WHAT THE TASK REQUIRES =
With the pictures left out, retype exactly the lines below starting at the line that contains "This design is" and ending at the line that contains "Computed binding goes up, making".

RECORDS SHOWN =

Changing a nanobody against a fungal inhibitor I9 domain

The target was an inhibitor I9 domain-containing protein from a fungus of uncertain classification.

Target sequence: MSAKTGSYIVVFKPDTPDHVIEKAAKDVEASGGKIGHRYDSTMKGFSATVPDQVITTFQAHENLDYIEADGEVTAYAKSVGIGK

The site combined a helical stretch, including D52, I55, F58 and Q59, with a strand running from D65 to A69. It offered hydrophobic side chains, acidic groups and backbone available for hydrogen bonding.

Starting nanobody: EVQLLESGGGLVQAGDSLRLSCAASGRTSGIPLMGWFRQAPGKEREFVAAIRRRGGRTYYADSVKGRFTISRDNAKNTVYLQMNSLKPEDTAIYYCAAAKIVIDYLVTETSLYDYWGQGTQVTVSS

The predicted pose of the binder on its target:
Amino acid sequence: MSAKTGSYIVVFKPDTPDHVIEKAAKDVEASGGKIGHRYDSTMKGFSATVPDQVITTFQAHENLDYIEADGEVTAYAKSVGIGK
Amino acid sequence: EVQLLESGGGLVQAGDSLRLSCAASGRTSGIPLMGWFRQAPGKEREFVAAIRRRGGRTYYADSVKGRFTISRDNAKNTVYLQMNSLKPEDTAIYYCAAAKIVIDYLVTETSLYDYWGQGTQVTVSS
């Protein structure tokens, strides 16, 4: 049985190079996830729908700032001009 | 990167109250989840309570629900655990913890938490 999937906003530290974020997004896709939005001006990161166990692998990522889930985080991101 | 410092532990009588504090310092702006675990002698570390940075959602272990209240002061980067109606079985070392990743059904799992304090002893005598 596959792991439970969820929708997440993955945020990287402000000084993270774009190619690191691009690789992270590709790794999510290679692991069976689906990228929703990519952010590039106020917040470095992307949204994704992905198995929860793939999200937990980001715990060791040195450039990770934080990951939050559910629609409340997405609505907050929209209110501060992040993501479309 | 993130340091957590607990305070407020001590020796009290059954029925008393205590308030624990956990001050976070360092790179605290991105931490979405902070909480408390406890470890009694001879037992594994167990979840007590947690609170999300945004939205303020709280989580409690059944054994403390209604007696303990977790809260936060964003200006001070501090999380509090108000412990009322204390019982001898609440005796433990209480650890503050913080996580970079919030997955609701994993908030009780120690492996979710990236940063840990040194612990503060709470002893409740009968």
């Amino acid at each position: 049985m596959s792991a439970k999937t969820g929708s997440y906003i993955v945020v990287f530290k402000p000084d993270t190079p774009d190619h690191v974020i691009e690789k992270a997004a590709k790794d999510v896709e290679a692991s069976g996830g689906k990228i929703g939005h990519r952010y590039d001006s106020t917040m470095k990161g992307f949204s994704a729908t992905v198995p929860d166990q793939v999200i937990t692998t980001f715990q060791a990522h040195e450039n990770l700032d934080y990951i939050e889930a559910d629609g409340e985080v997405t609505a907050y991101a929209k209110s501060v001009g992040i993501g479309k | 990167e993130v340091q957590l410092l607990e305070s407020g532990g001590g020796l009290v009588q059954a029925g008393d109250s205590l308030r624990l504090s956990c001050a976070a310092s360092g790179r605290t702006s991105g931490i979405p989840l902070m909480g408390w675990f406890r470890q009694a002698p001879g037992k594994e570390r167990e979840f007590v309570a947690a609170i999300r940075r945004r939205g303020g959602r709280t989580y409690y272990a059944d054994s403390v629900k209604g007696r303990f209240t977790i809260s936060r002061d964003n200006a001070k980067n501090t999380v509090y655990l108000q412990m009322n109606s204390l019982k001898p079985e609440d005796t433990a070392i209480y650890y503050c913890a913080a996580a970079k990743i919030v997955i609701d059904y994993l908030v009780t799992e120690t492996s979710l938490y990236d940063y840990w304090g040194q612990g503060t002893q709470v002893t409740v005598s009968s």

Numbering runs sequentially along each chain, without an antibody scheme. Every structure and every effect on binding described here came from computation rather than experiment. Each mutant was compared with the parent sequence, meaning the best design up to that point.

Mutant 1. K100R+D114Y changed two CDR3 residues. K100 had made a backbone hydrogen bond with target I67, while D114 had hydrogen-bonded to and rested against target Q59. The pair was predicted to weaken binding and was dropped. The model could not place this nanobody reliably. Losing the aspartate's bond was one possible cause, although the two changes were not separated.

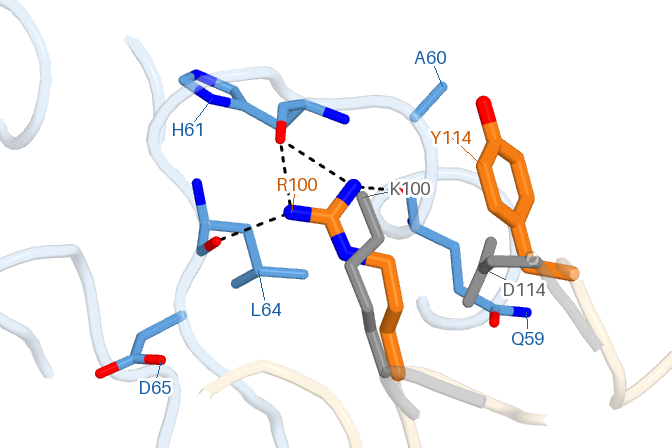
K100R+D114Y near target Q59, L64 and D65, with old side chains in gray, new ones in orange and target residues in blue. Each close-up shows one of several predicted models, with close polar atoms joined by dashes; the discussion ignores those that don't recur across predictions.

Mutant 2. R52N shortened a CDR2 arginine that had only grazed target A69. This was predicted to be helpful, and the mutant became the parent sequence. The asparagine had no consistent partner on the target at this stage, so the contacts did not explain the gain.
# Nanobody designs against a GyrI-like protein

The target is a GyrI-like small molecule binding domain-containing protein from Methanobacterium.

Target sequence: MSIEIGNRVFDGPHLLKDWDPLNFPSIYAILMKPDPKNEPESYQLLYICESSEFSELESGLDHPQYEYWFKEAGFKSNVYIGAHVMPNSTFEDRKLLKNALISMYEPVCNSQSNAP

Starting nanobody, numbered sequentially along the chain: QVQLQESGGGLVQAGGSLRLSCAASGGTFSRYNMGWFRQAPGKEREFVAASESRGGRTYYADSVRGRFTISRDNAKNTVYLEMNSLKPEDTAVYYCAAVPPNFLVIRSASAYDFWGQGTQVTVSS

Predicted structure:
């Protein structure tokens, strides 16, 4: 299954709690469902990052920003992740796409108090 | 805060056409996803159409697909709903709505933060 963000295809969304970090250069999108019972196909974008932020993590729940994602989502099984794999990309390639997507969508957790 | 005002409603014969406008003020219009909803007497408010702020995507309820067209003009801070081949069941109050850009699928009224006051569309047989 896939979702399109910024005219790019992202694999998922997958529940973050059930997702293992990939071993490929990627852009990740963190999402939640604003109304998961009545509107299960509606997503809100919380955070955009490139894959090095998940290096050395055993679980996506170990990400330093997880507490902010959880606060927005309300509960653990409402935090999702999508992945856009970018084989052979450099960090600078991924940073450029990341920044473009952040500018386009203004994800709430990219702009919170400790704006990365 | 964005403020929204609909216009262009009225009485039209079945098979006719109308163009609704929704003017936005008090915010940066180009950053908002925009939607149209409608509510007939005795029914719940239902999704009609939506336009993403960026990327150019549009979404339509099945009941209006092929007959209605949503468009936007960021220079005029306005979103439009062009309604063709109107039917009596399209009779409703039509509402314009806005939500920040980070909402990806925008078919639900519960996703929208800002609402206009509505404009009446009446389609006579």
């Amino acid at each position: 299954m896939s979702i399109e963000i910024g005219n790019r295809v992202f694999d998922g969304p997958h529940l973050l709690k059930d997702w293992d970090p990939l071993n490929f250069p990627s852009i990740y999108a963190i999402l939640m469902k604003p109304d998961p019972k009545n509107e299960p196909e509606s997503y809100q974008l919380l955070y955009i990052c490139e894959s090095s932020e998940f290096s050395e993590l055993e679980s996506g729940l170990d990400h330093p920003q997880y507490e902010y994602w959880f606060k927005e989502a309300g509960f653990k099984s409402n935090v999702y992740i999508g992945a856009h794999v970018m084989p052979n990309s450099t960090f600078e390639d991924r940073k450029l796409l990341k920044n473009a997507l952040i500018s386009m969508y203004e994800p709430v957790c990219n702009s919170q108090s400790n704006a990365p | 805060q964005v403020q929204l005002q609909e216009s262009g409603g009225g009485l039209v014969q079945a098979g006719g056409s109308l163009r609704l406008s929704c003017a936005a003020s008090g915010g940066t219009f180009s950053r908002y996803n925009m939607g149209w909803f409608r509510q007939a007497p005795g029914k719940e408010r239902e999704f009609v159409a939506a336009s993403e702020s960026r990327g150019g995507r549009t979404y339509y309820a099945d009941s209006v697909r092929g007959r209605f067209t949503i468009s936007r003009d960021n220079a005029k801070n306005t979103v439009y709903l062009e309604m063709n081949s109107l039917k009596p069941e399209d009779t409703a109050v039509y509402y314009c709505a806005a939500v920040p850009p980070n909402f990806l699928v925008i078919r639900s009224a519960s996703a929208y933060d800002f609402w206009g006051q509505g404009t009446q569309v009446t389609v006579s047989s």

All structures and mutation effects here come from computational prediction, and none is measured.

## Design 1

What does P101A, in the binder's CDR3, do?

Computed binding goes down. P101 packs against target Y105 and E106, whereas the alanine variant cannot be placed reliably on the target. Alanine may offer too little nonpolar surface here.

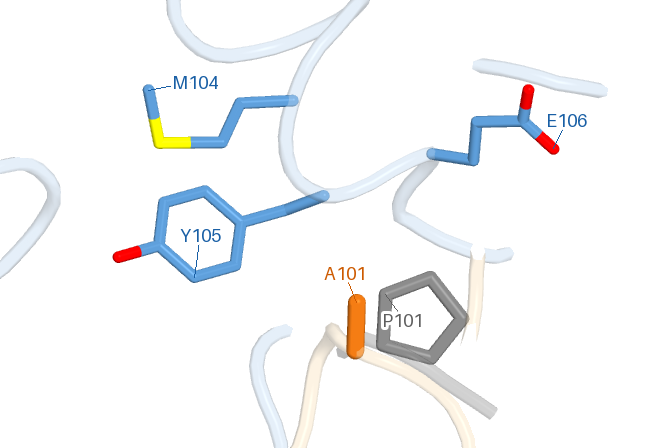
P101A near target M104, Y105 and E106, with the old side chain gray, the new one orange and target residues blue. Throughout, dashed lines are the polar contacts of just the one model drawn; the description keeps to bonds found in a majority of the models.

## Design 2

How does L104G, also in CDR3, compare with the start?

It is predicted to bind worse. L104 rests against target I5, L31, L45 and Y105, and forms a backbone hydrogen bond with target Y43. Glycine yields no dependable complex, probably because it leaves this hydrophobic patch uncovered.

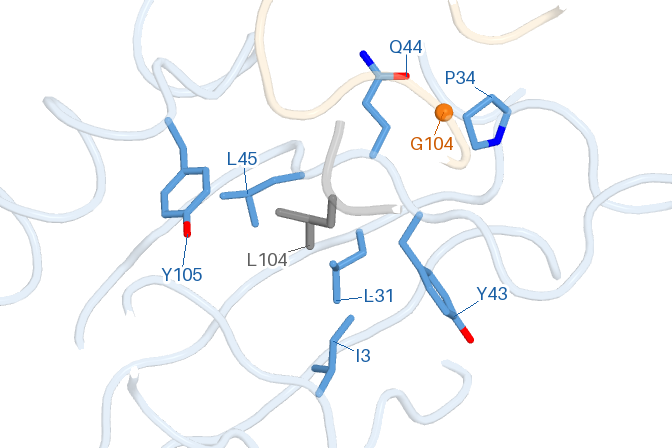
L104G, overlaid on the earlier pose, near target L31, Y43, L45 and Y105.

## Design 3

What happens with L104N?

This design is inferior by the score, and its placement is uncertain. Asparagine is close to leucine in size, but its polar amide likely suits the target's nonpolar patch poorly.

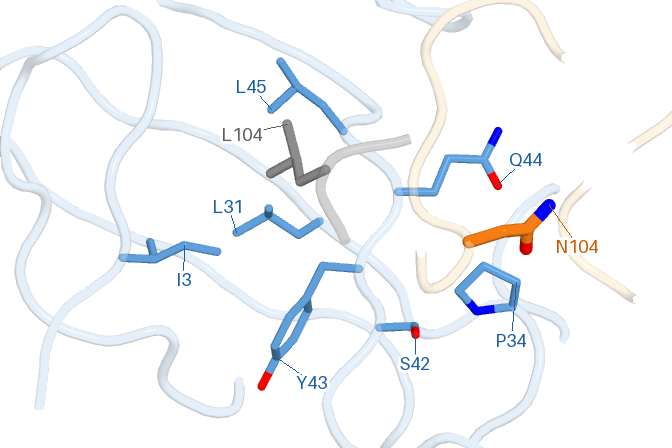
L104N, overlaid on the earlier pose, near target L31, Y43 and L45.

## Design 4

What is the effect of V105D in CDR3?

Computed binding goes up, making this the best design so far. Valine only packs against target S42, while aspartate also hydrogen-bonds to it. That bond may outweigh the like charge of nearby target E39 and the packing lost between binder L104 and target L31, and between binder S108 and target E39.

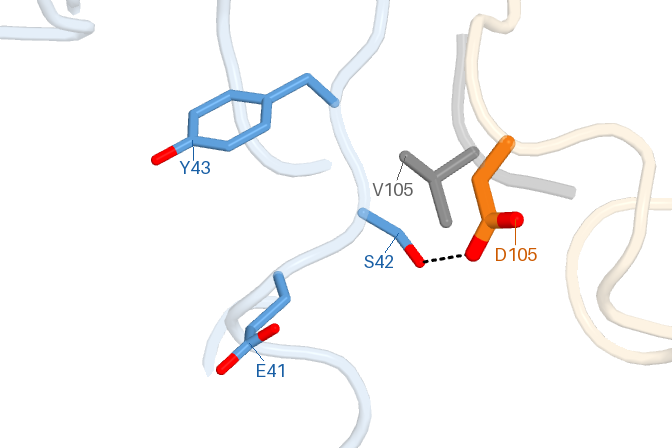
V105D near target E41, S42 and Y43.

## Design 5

ANSWER BOX =
This design is inferior by the score, and its placement is uncertain. Asparagine is close to leucine in size, but its polar amide likely suits the target's nonpolar patch poorly.

L104N, overlaid on the earlier pose, near target L31, Y43 and L45.

## Design 4

What is the effect of V105D in CDR3?

Computed binding goes up, making this the best design so far. Valine only packs against target S42, while aspartate also hydrogen-bonds to it. That bond may outweigh the like charge of nearby target E39 and the packing lost between binder L104 and target L31, and between binder S108 and target E39.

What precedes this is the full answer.